If AI tools are part of the standard toolkit for the person skilled in the art, this raises questions about where the threshold for inventive step should be set. Views on the inventive step threshold may change if the whole process of invention only involves AI, with no human input.
13. Does or will AI challenge the level of inventive step required to obtain a patent? If yes, can this challenge be accommodated by current patent law?
14. Should we extend the concept of “the person skilled in the art” to “the machine trained in the art”?
UK law defines the activities under the control of a patent owner and those carried out without the consent of the patent owner which will infringe a patent. The law only recognises “a person” as infringing a patent. It does not set out how liability works when a person is not involved.
Infringing activities (s60(1) of the Act) include the making or using of a product or a process. The activity must occur in the territory of the UK. It is only an infringement to use a patented process if the infringer knows that it is an infringement. The law assumes that people can predict when their actions will infringe somebody else’s rights. For infringement of patented products there is no need to establish knowledge.
With the increasing use of AI, there is the increased chance of patent infringement by an AI machine rather than a human. This could raise a number of issues.
Discouraging the use of AI to infringe patents means we must consider who should be held responsible for any infringing actions. It is not obvious that naming the AI itself would achieve this. If a person is to be held liable it is not immediately clear who this should be. There may be a number of humans behind infringement by AI including the developer, the manufacturer, the owner or the product end user.

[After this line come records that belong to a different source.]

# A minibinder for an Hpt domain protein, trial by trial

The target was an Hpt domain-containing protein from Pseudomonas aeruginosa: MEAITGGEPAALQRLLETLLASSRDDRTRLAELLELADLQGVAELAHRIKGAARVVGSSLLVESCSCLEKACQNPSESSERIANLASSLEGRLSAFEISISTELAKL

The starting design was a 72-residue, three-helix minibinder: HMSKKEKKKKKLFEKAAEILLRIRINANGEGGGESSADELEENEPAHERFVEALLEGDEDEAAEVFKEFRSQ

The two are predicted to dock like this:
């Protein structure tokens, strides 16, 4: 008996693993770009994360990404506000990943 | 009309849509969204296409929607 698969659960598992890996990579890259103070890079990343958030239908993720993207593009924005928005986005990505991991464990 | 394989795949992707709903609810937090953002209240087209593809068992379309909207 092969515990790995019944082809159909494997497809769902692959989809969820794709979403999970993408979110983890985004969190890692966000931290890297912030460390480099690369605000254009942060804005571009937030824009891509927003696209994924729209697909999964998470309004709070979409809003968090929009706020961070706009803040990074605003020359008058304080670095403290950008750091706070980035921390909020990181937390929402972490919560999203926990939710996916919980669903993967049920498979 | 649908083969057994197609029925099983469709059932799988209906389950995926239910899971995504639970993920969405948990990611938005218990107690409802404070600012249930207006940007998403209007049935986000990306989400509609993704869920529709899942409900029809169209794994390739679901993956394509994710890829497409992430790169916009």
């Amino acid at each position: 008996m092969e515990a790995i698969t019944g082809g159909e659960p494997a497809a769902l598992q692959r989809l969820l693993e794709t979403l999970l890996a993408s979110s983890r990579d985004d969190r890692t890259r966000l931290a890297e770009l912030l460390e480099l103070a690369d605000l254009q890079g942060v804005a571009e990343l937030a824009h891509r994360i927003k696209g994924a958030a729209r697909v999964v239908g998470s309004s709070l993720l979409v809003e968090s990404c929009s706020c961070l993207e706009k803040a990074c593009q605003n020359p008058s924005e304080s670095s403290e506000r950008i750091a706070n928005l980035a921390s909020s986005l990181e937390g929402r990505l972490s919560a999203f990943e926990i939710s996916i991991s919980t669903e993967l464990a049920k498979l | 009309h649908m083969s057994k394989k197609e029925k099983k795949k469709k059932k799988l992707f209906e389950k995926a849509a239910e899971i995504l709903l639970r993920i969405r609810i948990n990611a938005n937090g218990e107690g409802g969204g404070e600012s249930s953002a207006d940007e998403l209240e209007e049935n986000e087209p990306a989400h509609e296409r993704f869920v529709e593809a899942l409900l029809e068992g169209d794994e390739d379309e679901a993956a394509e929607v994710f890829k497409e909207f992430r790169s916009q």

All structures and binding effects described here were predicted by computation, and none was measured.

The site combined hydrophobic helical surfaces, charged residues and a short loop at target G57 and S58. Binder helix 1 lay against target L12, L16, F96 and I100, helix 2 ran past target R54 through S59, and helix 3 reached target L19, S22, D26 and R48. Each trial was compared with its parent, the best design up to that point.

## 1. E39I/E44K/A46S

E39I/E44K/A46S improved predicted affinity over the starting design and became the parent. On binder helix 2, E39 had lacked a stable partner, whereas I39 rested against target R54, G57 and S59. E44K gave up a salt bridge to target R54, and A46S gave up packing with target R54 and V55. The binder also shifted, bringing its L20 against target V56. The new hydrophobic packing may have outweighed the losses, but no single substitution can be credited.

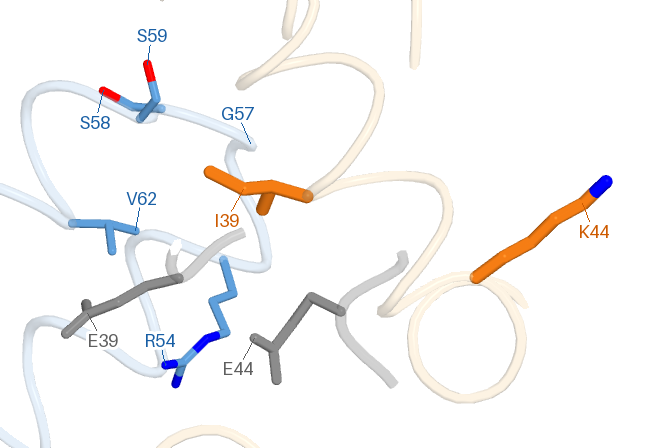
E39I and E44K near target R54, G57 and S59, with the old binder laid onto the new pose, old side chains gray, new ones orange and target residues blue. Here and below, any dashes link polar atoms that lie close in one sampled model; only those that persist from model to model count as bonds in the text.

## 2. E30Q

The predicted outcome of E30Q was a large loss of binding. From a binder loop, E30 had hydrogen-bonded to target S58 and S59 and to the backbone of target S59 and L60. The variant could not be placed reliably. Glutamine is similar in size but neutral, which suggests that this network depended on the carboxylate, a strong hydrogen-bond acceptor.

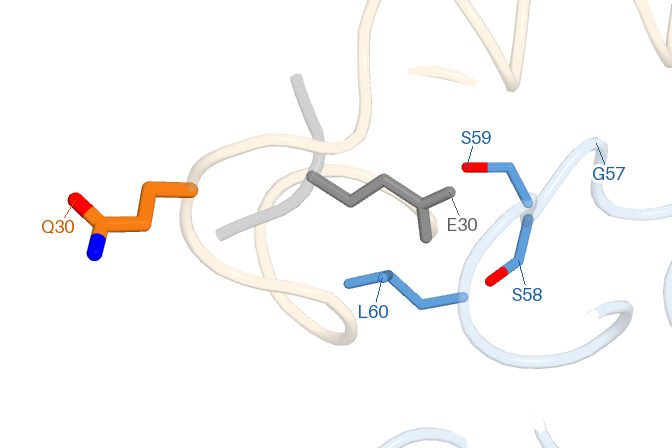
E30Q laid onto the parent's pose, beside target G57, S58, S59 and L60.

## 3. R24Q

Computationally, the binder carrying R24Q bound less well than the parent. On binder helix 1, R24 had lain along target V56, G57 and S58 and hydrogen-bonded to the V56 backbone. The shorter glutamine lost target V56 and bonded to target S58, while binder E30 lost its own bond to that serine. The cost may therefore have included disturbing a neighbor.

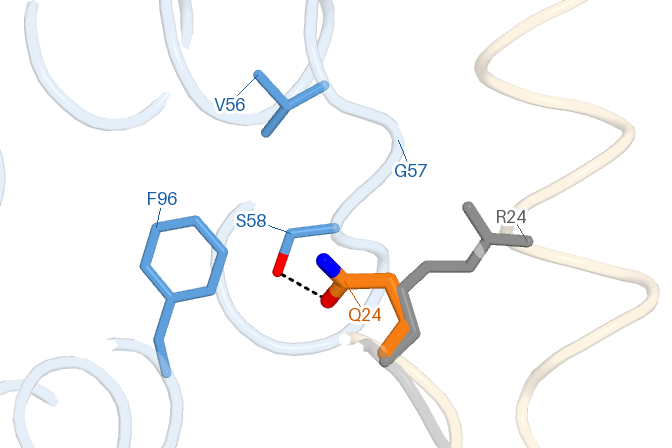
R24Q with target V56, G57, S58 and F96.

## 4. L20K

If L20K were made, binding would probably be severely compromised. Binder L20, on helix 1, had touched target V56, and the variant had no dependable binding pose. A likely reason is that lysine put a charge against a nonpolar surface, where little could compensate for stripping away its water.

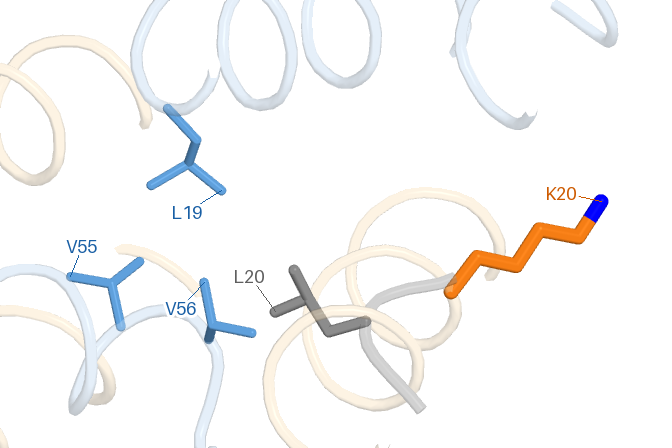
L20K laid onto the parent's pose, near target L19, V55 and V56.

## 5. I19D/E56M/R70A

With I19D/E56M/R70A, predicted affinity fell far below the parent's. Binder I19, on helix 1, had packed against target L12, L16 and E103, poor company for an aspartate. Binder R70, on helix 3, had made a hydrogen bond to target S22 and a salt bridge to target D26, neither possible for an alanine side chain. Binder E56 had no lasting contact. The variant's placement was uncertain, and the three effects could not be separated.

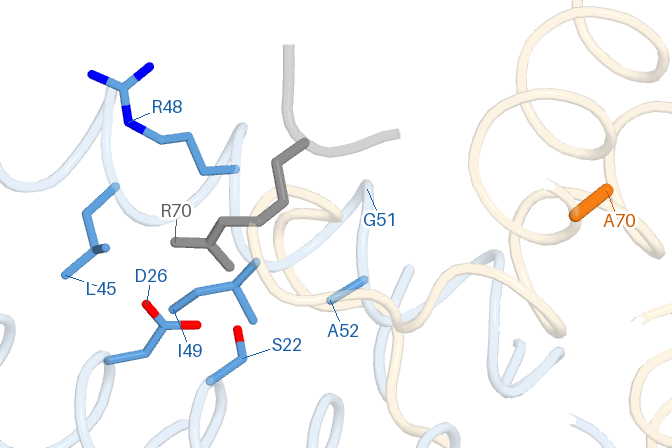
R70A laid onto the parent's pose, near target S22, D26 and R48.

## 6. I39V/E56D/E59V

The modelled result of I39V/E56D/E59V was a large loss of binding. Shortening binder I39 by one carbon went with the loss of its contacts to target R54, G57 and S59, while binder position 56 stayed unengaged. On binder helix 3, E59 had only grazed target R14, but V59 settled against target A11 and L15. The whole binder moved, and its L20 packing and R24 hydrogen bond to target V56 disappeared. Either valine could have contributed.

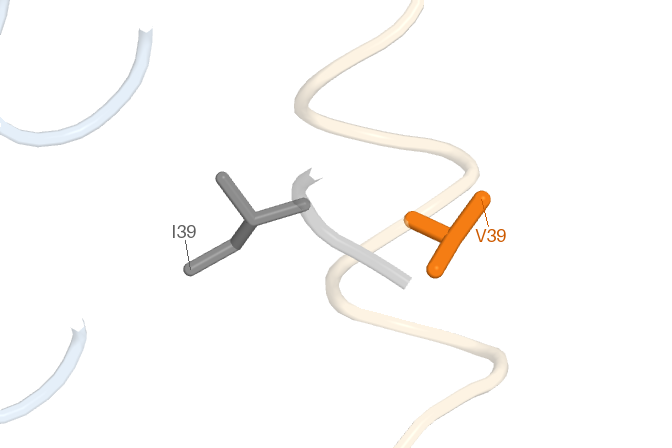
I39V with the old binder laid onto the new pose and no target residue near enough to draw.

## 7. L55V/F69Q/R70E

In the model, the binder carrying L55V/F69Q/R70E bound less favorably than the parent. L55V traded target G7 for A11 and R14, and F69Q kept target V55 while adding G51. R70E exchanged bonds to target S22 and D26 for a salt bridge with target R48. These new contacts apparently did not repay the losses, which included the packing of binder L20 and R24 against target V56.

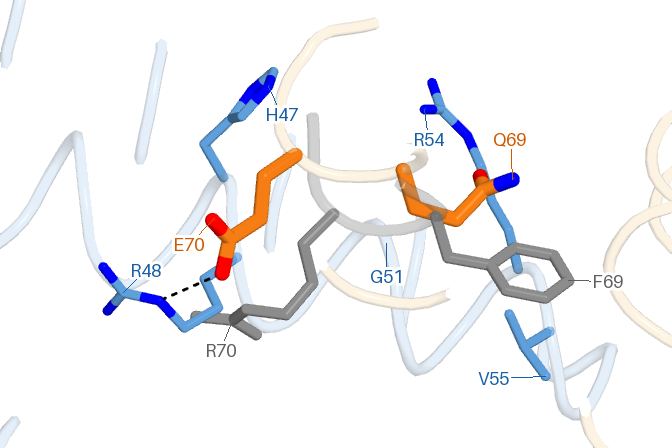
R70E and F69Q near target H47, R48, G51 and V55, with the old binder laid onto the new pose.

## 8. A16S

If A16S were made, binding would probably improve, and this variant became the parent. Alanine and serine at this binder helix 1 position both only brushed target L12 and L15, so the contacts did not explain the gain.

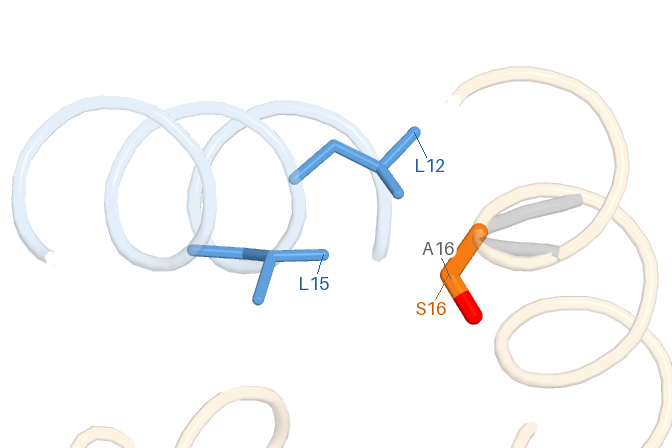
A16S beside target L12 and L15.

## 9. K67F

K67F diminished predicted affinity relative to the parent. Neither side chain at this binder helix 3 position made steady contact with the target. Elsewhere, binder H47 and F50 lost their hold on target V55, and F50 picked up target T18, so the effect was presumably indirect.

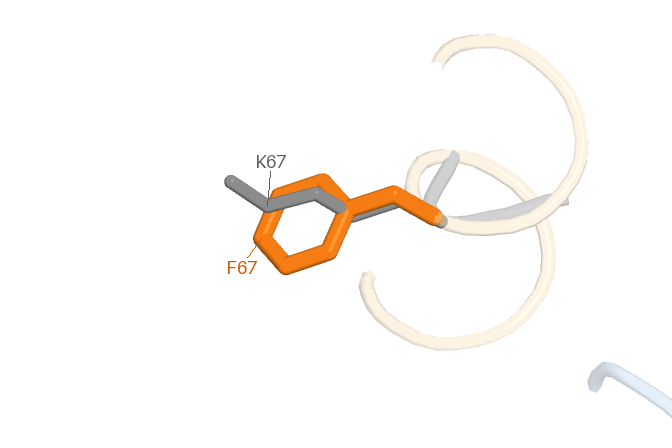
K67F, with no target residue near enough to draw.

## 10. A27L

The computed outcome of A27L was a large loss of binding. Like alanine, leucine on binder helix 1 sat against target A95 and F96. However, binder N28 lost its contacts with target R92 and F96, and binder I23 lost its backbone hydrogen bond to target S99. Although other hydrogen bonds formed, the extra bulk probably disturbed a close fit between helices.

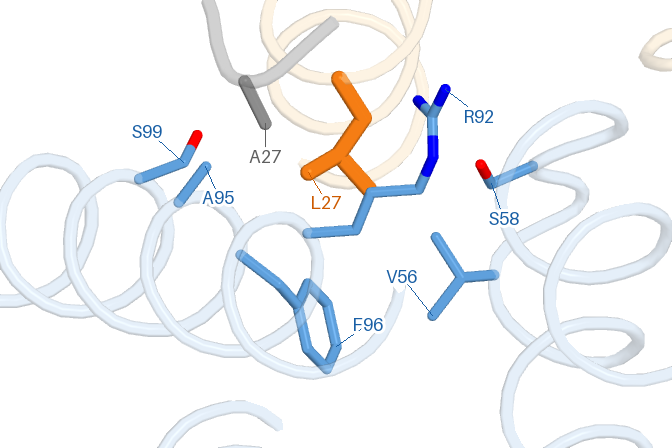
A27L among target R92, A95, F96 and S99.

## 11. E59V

Knowledge is not a requirement for infringement of a patent. With the increasingly independent operation of AI systems, the human behind the AI may be unaware that they are infringing a patent. There may be resource and reputational considerations for patent holders if the law holds legally unsophisticated individuals liable for infringement. This may suggest that the AI developer or manufacturer, who have made money from the sale of the AI, is accountable.
The question of legal liability for the actions of AI is being considered much more widely than just in the area of IP. For example, for damage that may be caused by autonomous vehicles. The wider legal approach will have to be taken into account when considering liability of patent infringement by AI, for example, if AI is recognised as a legal person or the provision of compulsory insurance or contractual terms to deal with the damage caused when AI acts autonomously.
15. Who is liable when AI infringes a patent, particularly when this action could not have been predicted by a human?
There is also the question of how to establish whether a patent has been infringed. This could be a problem if AI processing occurs in a black box. It may be difficult, if not impossible, for the patent holder to work out if AI used a process protected by their patent. The patent holder may not be able to prove infringement without a court order requiring a third person to reveal information. The courts do not freely grant orders requiring significant disclosure because their decisions balance the rights and interests of all parties.
There could be a further issue trying to establish if the AI black box process has infringed a patent. An infringing act must take place in the territory in which the right applies. If an AI’s neural network extends across different territories, in the cloud or on servers, it may be difficult to establish whether the AI process has infringed in a particular territory.
There is the risk that these problems increase the likelihood of litigation. Alternatively, AI inventors could choose to avoid the use of the patent system altogether and rely on other means of protection, such as trade secrets.
16. Could there be problems proving patent infringement by AI? If yes, can you estimate the size and the impacts of the problem?